All fun and games until you notice that the last Play Whe mark of 2023 was “spider” (33). I would have lost at least $5 on that draw, since I only play “12” whenever I remember that I can get rich off these games of chance.

By the way, my number did not play on Boxing Day (even though it signifies “king” and there is no Play Whe on a Sunday or “holy” day because gambling is a sin unless the government says otherwise). Late prime minister Patrick Manning once announced to collective horror that he planned on outlawing all forms of gambling. Three years later, his party spectacularly lost a prematurely declared election. Just saying …

But, back to “spider.”

If you did physics at school you must know that either real or imagined spiders (including those that find your sleeping face in the night) can mean both good and bad things. Trinis typically believe that if you see a spider in your house (a brown one … not a pink or blue one) it means that you will win the Lotto and have enough money to light up the entire country in fireworks next festive event.

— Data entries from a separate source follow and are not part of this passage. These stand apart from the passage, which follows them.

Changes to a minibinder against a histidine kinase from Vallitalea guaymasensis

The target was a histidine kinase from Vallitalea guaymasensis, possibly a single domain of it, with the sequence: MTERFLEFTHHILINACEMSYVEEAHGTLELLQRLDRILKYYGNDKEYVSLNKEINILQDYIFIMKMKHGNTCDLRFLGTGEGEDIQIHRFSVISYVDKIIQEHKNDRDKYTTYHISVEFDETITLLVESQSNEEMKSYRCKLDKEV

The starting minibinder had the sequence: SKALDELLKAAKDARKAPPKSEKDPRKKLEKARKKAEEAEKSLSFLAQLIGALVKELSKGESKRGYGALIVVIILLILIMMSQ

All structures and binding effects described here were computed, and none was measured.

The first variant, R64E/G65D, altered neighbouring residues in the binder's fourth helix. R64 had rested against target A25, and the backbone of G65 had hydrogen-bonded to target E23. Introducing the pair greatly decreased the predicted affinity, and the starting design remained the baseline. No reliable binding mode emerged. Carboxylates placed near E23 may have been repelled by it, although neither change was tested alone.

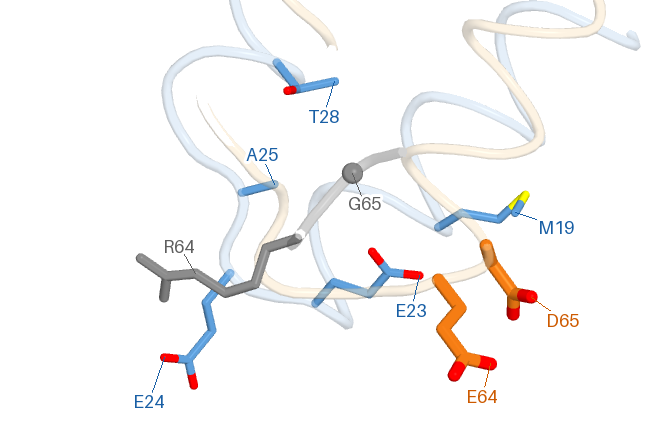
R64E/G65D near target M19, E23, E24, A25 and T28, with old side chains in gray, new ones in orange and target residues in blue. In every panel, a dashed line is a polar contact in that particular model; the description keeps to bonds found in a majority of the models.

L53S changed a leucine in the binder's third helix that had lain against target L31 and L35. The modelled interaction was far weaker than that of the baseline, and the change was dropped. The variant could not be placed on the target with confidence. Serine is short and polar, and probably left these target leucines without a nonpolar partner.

In some cultures, though, spiders bring only poor luck, especially if they rest on your face at night. This basically ensures that you’re not going to make it to the Lotto ticket booth. The South-East Asians, and others, minimise such a risk by roasting and serving them lightly salted and peppery at street markets. Tip: Avoid roasted tarantula butt at all costs.

So, “spider” played on 301223, and this means that we can expect a mix of good and bad. I hope you took pictures of the fruit punch bowl, because all of it would have been right there before your very eyes. As a longstanding teetotaller (nope not even rummy black cake), I keep my eyes wide open when confronted with a fruit punch bowl. I am aware that genuine psychics also use cards left hanging around after games of All Fours – by looking at the Jack cross-eyed and for long enough. Everything appears magically.

Last year, for instance, I predicted that a stubborn pothole along Abercromby Street in St Joseph some of us had given a name because of our intimate familiarity with it (I called it “Rohan”) would have been patched with a loose amalgam of oil sand and pitch and fought back with all its might to return within weeks to claim more rims and front ends.

For 2024 – because I looked cross-eyed into a rain puddle that had accumulated in a pothole along Gordon Street in St Augustine – I saw water leaks undermining roadways and WASA-like interventions that temporarily stem the waterflows but leave undercarriage crushing humps and sharp tyre-busting gravel.

I also saw traffic jams and confusion on main roads and highways. A puddle in Arima told me this. Then, elections. I saw elections coming in 2024 when the sun reflected off a poster on a San Fernando rumshop wall at an angle that made me squint and see shadowy things.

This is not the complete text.